そう願って、子供がうまくできたときにたくさん褒める。とても自然な姿勢です。
けれど実は、「できた瞬間」そのものだけを大事にしても、肯定感は強くなりにくいことがあります。
大切なのは、できたかどうかではなく、そこに至るまでの変化を、あとから自分で確かめられるかです。
肯定感が育つ瞬間は、
「できなかった → 努力した → できるようになった」
この流れを自分の中で一本の線としてつなげられたときです。
たとえば、前は解けなかった問題が今は解ける。
以前は時間がかかっていた作業が、少し楽にできる。
こうした変化は、積み重なっている最中よりも、振り返ったときに、はっきりと実感されます。
ここで注意したいのが、「褒めすぎ」の問題です。
「すごいね」「完璧だね」を重ねすぎると、子供は“今の自分”に満足します。満足は、決して悪いものではありません。
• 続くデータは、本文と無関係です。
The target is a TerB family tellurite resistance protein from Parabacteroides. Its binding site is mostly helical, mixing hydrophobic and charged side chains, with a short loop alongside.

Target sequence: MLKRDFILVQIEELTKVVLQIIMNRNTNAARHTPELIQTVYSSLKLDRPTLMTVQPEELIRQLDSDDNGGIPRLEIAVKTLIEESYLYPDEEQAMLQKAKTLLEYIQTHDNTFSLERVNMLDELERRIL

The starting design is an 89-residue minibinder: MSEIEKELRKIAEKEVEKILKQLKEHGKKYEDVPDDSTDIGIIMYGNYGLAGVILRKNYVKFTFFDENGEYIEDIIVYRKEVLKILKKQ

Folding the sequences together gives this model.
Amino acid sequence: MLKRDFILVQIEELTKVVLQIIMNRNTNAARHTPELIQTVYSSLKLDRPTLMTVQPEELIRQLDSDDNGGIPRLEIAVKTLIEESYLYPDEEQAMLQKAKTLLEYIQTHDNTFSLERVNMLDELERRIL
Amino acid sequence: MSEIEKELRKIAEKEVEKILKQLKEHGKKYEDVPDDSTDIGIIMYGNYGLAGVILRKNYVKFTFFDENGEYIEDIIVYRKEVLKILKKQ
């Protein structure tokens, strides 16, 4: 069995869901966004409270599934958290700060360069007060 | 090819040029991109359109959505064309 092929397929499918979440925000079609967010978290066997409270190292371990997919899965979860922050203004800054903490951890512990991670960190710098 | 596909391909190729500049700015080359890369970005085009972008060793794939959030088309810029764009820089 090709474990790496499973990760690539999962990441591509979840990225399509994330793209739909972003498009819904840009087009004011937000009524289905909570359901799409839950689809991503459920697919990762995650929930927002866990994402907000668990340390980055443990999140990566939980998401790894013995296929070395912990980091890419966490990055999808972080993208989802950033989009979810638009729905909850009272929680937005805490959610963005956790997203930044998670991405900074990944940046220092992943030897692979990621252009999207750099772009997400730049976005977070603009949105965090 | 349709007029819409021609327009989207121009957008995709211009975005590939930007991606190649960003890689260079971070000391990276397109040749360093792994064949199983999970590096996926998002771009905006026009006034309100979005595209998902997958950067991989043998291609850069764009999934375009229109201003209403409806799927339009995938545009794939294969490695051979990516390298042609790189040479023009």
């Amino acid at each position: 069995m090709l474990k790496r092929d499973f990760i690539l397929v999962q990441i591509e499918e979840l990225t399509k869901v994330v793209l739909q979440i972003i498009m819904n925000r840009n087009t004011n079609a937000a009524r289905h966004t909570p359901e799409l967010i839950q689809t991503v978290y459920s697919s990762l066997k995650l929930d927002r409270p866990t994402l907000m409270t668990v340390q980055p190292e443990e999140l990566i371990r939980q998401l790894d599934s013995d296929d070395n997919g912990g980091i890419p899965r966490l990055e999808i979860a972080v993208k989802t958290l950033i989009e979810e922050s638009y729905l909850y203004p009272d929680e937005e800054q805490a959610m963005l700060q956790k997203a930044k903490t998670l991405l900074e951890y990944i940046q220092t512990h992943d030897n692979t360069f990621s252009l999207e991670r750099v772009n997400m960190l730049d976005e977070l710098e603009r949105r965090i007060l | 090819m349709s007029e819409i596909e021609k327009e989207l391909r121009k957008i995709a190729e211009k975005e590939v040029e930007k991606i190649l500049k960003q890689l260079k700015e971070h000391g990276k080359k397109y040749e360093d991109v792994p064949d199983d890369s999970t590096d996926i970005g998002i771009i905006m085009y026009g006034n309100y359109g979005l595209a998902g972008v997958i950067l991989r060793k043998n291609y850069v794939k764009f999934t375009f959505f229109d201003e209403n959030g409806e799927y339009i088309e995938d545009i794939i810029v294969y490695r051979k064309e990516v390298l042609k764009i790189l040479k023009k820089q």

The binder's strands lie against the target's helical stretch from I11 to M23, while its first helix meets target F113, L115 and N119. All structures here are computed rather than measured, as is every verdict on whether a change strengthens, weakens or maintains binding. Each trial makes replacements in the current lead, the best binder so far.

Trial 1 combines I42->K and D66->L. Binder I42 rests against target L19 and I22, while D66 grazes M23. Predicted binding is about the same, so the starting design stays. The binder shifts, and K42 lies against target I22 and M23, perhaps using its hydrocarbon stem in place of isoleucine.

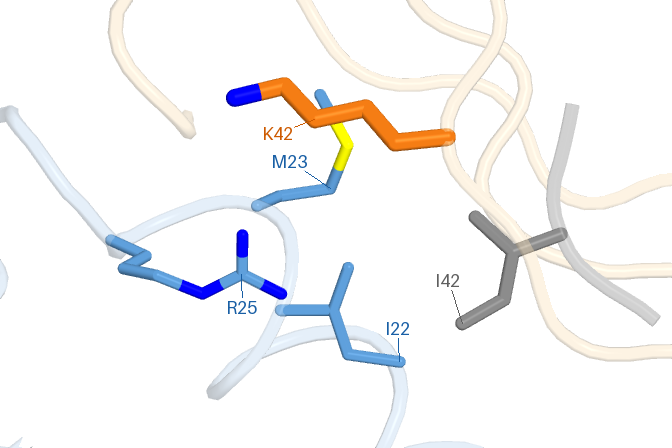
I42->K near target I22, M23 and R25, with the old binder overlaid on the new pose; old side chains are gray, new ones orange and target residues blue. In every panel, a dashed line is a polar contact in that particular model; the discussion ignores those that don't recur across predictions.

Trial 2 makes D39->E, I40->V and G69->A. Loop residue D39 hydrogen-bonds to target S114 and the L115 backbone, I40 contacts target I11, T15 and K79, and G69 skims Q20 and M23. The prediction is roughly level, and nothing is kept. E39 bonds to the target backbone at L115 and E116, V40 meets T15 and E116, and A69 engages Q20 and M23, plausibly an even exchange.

ただ、そこで止まってしまうと、「もう少しがんばろう」という力を削いでしまうこともあります。
必要なのは、
・少し背伸びをしないと届かない目標
・がんばればできそうだと思える感覚
・続けて取り組める環境
そして何より、成長した“あと”に、過去の自分を見返す時間です。
「前はここでつまずいていた」
「それでも続けたから、今ここまで来た」
この確認こそが、「自分は変われる」という確かな肯定感を育てます。
肯定感とは、「自分はできる人間だ」と思い込むことではありません。
努力を重ねることで、昨日の自分を越えられると知っていること。
その感覚は、振り返りの中でこそ、静かに、しかし確実に育っていきます。